Schedule 12A of the National Health Service Act 1977 defines the expenditure of health authorities and primary care trusts. It also provides health authorities with the authority to apportion drug costs to primary care trusts. Clause 10 will amend schedule 12A so that PCT expenditure mirrors that of the current health authorities and will give the Secretary of State the authority to apportion drug costs between the PCTs. He must have that function because the resources will pass directly from him to the PCTs. There is no longer any residual role for the health authorities in that process because of the way in which the transfer of resources will be carried out in the NHS. The clause also allows the existing health authority position to be preserved in Wales and defines expenditure for local health boards.
I am grateful. I am sorry to hark back to this, but if the all-Wales medicine strategy group issues guidance that allows beta interferon to be prescribed in Wales and a prescription is subsequently presented to an English pharmacist and is accepted, what will happen to the allocation in the authority areas?
I am not sure that I shall be able to answer every point that the hon. Gentleman raised. However, it might be helpful if I explained one or two points by way of background.
Clause 10 deals with two issues. The first is the division of PCT expenditure between that which is subject to resource and cash limits and that which is funded on a demand-led basis. The second is shifting expenditure on prescribed drugs from the PCT that is responsible for dispensing them to the PCT that is responsible for prescribing them. Once upon a time, all family health service expenditure fell outside the scope of the main allocations made to health authorities, and were funded separately on a demand-led basis. However, as a matter of policy, elements of family health services have been brought within the scope of health authority allocations and the discipline of resource and cash limits.
Present schedule 12A of the NHS Act provides the legal basis for dividing the expenditure of health authorities into two principal categories. The first is main expenditure, which is the legal term for expenditure that falls within the scope of health authority allocations. The second is general part II expenditure, which is the legal term for family health service spending that falls outside the scope of health authority allocations and is still funded on a demand-led basis.
Currently, health authorities are responsible for arranging the provision of pharmaceutical services. Accordingly, the cost of prescriptions initially hits the health authority responsible for the chemist that dispenses the prescription. The cost of drugs is included in the allocations of health authorities on the basis of the need of their populations to have drugs prescribed for them. The present schedule 12A provides the legal means of transferring the cost of drugs from the health authority where they were dispensed to the health authority where they were prescribed. As PCTs are taking over responsibility for family health services, including pharmaceutical services, clause 10 must amend schedule 12A, so that the cost of drugs can be transferred from the PCT that is responsible for the dispenser to the PCT that is responsible for the prescriber.
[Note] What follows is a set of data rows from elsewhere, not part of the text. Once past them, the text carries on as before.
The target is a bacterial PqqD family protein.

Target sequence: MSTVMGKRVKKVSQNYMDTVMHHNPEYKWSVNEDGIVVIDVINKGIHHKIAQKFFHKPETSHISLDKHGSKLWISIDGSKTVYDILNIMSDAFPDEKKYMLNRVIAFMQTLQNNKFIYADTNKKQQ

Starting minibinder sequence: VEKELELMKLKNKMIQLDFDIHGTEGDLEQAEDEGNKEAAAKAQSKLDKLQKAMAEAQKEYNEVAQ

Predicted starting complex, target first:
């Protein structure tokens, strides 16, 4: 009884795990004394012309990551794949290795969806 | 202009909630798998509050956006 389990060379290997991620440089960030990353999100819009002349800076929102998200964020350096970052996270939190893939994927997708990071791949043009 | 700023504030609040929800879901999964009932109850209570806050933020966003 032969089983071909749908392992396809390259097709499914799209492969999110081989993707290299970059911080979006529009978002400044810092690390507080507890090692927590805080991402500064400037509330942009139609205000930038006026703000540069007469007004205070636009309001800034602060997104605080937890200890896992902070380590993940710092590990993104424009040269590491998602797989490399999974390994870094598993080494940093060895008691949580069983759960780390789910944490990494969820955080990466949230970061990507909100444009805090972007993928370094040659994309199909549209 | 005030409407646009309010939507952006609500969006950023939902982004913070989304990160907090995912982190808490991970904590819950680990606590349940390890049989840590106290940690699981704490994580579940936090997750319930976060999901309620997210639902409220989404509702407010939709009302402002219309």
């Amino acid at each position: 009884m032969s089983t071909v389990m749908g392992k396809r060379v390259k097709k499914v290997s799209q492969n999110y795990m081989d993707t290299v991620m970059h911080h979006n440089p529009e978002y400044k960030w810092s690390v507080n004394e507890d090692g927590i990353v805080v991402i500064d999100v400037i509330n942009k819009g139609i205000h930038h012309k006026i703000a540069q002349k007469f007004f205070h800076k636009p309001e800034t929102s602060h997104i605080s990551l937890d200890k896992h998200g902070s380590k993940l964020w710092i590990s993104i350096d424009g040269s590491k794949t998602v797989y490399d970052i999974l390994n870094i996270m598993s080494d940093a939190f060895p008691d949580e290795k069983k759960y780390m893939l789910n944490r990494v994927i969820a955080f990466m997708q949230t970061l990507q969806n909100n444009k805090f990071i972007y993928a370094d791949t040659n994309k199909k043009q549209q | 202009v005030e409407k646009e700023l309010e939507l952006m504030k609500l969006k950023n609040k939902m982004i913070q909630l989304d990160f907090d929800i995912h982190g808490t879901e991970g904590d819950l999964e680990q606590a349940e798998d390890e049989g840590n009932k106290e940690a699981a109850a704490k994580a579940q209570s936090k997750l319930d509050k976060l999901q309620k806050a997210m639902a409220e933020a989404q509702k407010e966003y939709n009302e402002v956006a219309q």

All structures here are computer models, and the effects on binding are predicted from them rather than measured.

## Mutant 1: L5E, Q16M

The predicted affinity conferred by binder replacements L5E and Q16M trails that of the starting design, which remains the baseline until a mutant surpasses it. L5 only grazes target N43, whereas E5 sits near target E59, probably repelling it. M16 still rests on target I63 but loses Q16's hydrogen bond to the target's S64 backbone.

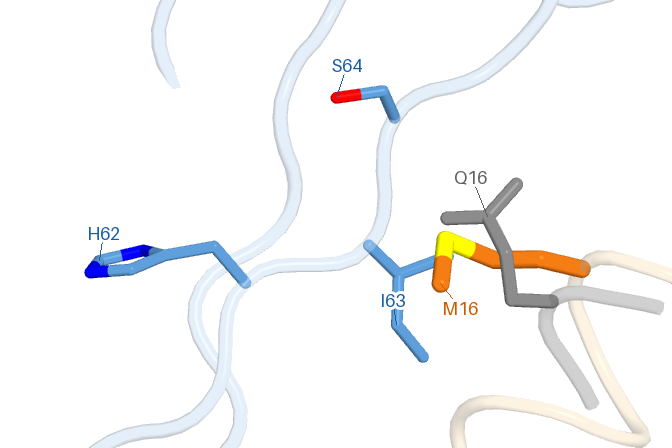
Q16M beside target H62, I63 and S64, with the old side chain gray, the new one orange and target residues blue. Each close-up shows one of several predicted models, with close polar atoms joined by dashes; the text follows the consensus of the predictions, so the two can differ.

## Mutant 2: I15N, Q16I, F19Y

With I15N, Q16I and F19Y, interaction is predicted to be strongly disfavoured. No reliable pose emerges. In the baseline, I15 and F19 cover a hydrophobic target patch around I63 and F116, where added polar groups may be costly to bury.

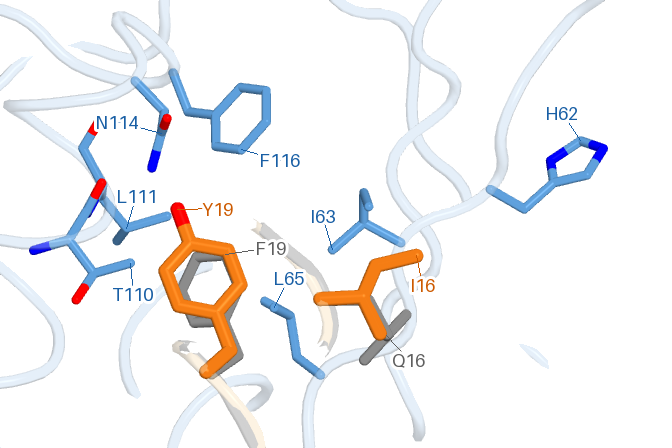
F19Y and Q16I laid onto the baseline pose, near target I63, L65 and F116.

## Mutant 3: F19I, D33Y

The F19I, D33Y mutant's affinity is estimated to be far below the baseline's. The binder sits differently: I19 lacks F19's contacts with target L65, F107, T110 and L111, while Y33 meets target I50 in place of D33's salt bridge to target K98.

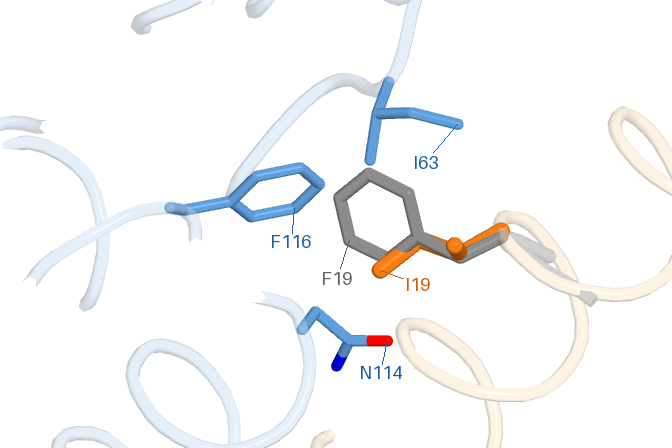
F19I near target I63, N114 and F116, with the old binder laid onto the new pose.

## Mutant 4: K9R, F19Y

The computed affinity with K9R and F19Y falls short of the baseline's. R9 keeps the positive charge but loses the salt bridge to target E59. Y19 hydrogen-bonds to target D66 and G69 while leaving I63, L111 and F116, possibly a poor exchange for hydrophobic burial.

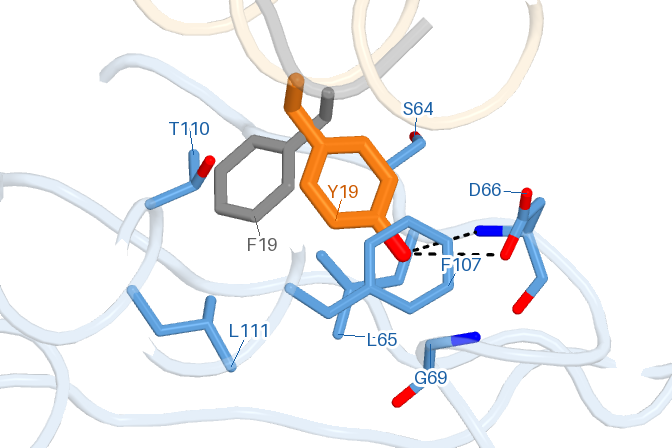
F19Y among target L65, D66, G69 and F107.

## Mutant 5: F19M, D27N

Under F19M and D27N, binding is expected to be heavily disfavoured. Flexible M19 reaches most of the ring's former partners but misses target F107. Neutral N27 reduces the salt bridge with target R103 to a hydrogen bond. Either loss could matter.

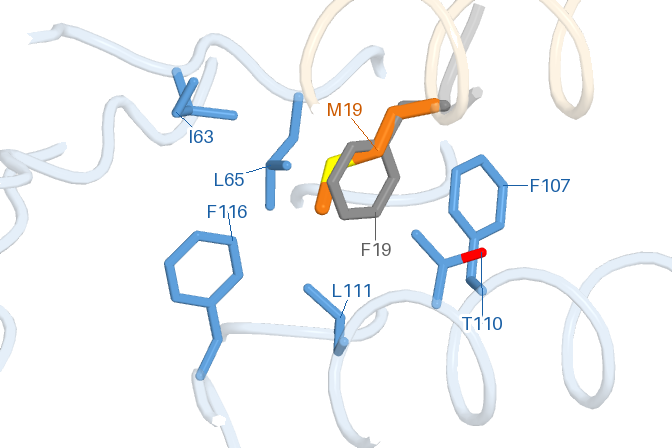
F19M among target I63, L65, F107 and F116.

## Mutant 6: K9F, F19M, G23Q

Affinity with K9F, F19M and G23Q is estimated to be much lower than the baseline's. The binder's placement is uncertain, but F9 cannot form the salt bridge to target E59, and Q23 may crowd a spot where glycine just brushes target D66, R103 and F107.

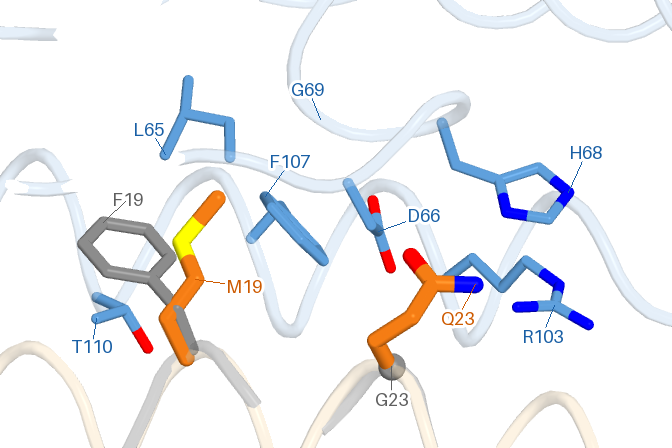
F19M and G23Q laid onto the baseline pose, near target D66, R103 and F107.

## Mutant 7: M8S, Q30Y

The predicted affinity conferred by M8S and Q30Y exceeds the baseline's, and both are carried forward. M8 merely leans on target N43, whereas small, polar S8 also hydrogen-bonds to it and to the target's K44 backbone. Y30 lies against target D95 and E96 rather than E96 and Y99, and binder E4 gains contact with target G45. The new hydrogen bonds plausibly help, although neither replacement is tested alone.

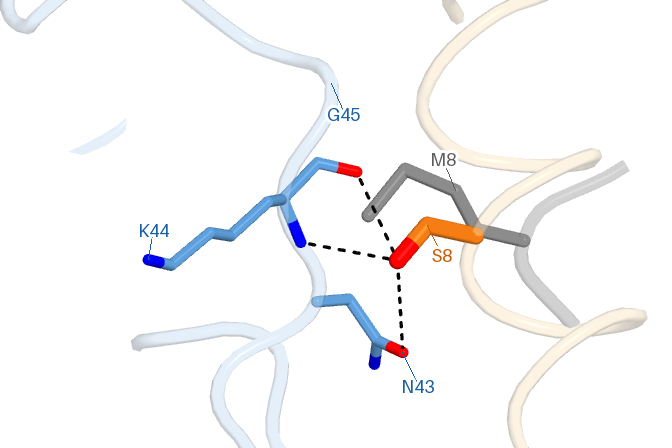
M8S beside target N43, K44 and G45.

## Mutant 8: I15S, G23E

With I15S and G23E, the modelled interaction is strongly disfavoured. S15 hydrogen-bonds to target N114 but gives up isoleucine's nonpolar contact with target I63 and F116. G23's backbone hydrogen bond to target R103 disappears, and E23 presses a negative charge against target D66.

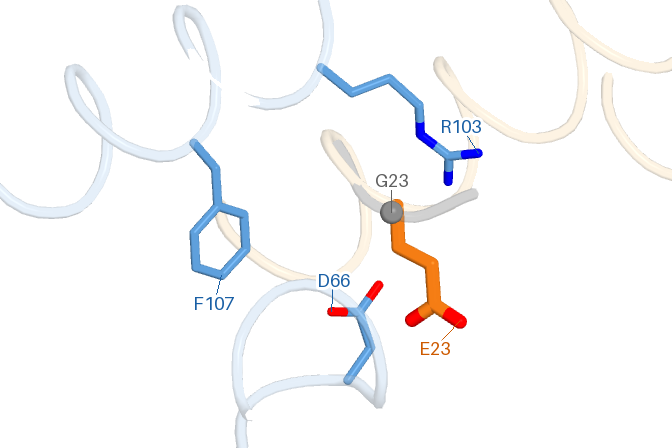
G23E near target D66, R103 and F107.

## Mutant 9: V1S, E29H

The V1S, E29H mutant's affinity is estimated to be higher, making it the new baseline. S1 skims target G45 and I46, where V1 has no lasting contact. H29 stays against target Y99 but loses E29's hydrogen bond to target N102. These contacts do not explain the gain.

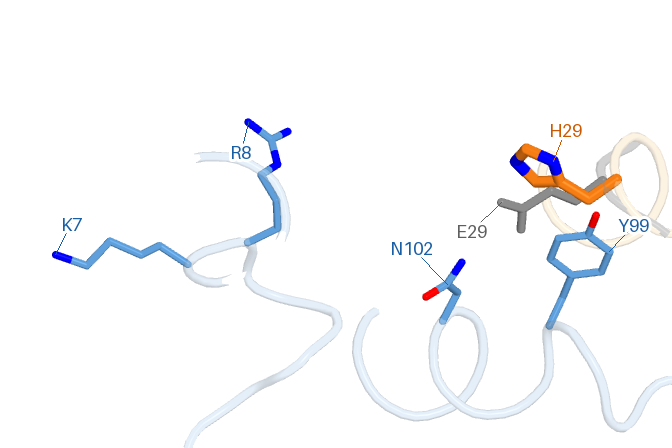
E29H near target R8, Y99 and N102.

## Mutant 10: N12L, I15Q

I know that that is not an answer to the hon. Gentleman's point, but I hope that it explains some of the processes involved more fully than my original remarks did. The hon. Gentleman asked me for more information about the exact nature of the process for apportioning costs, and I am happy to write to him about that.
I should like to pursue a similar theme with the Minister and to raise the relationship between England and Wales. Whatever happens in that relationship will presumably happen later in the relationship between England and Scotland. That would affect me because my constituency borders Scotland.
New paragraph 6C(3) states that
''in any financial year any remuneration referable to the cost of drugs for which a Local Health Board is accountable is paid by another Local Health Board, the remuneration is to be treated...as having been paid by the first Board in the performance of its functions.''
I understand how that will work perfectly well within Wales, but what happens if a health authority across the border is involved? Will money be transferred from one country to another to repay an English health board that pays for drugs?
The hon. Gentleman will be aware that arrangements are in place to cover that eventuality, and I shall write to him with the details. However, the Bill does not and cannot change the legislation on the operation of any part of the NHS in Scotland because that is a fully devolved issue. The hon. Gentleman is right to say that part of the clause relates to Wales. It
allows Wales to preserve existing health authority arrangements. Those arrangements define part I and part II expenditure for local health boards, which will mirror the definition used by current Welsh health authorities.
Question put and agreed to.
Clause 10 ordered to stand part of the Bill
Further consideration adjourned.—[Mr. Fitzpatrick.]
Adjourned accordingly at seven minutes to Five o'clock till Tuesday 4 December at half-past Ten o'clock.